Collected data
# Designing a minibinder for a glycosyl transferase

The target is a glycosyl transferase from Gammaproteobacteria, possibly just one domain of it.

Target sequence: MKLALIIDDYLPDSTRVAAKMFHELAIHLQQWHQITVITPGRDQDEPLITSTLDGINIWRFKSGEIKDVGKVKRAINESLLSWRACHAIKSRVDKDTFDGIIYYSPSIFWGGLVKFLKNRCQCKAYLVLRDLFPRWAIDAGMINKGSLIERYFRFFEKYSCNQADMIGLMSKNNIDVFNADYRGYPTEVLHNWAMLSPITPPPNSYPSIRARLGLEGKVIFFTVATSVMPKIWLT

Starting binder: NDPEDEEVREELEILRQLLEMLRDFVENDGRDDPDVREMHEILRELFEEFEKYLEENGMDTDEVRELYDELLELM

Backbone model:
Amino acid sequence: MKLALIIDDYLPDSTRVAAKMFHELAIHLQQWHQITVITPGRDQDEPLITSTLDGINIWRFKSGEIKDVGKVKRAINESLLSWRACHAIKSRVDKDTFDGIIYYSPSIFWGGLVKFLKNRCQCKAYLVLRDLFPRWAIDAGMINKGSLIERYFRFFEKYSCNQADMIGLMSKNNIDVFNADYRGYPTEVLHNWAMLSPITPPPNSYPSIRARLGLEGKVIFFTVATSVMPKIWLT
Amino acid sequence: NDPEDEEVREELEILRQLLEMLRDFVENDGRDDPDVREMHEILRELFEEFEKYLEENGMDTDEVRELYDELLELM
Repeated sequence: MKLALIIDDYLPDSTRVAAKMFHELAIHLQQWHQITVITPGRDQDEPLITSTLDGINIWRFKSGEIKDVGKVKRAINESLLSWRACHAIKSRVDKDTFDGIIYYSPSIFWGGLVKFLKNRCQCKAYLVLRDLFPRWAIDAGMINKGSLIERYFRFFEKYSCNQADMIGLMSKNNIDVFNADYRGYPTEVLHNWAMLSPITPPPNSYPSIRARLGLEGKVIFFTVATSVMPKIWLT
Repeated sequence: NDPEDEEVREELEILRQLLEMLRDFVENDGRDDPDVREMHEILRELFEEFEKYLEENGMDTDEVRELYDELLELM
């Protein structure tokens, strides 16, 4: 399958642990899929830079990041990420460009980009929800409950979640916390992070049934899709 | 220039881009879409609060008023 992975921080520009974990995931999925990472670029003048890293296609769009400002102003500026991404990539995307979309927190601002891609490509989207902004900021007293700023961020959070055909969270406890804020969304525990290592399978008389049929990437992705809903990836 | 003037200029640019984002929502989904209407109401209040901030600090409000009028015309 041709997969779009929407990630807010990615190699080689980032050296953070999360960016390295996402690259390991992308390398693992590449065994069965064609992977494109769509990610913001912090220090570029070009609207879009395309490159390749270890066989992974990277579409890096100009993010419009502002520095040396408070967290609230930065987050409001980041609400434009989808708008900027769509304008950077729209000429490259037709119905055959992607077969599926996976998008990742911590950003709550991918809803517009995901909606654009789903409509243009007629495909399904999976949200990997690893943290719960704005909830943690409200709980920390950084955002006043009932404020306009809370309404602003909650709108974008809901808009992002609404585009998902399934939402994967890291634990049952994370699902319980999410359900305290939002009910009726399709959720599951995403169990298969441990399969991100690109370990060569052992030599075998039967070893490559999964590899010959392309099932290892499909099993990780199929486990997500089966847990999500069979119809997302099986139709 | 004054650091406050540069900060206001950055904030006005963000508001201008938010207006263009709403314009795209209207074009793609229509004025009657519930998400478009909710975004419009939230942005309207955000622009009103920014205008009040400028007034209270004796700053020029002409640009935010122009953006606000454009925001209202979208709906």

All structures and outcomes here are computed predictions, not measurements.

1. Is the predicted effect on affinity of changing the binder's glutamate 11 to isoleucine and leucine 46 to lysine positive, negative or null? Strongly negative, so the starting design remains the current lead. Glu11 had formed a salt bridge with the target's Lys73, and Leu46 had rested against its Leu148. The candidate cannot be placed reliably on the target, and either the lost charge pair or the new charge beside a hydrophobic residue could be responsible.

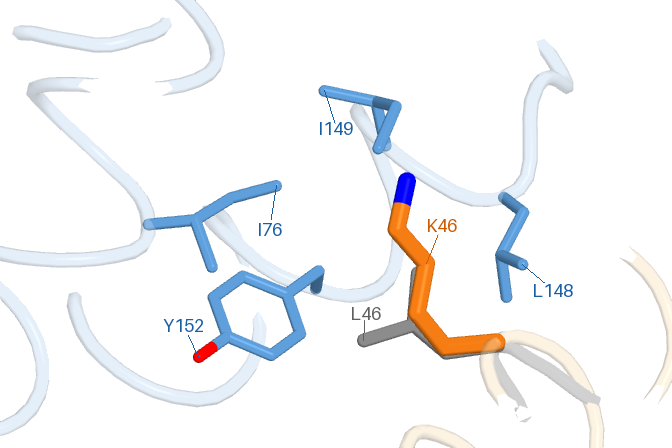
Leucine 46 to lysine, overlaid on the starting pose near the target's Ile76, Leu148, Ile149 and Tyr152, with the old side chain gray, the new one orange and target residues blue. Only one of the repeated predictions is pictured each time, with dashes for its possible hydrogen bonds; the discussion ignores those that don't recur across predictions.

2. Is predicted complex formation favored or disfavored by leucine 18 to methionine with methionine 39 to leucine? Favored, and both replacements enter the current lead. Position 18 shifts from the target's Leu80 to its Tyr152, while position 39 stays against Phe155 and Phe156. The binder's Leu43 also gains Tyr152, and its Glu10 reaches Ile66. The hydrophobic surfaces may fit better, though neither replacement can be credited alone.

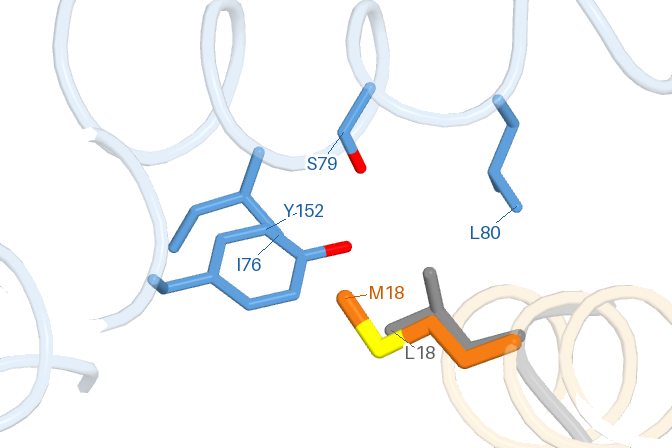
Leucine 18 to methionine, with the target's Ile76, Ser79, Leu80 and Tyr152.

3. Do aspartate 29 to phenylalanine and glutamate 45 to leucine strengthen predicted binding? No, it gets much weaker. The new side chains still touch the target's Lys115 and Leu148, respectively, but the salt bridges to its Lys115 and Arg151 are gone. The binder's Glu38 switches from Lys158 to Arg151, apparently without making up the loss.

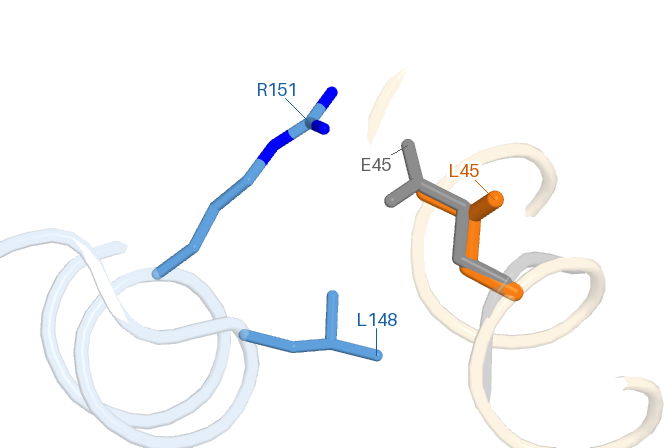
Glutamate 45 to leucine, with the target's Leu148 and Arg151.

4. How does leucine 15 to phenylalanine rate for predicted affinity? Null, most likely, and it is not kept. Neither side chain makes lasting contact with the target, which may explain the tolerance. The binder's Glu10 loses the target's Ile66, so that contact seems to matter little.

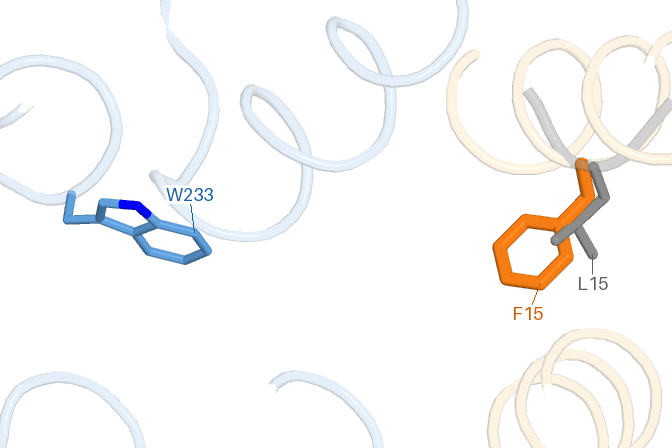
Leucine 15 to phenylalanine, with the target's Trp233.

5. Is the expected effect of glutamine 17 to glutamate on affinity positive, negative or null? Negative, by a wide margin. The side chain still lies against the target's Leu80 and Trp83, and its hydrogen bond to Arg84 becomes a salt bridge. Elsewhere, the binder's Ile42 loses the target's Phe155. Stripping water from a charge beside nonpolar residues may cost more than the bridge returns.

The task -
Copy out the lines of the data where the string "charge" occurs.

Response area -
1. Is the predicted effect on affinity of changing the binder's glutamate 11 to isoleucine and leucine 46 to lysine positive, negative or null? Strongly negative, so the starting design remains the current lead. Glu11 had formed a salt bridge with the target's Lys73, and Leu46 had rested against its Leu148. The candidate cannot be placed reliably on the target, and either the lost charge pair or the new charge beside a hydrophobic residue could be responsible.
5. Is the expected effect of glutamine 17 to glutamate on affinity positive, negative or null? Negative, by a wide margin. The side chain still lies against the target's Leu80 and Trp83, and its hydrogen bond to Arg84 becomes a salt bridge. Elsewhere, the binder's Ile42 loses the target's Phe155. Stripping water from a charge beside nonpolar residues may cost more than the bridge returns.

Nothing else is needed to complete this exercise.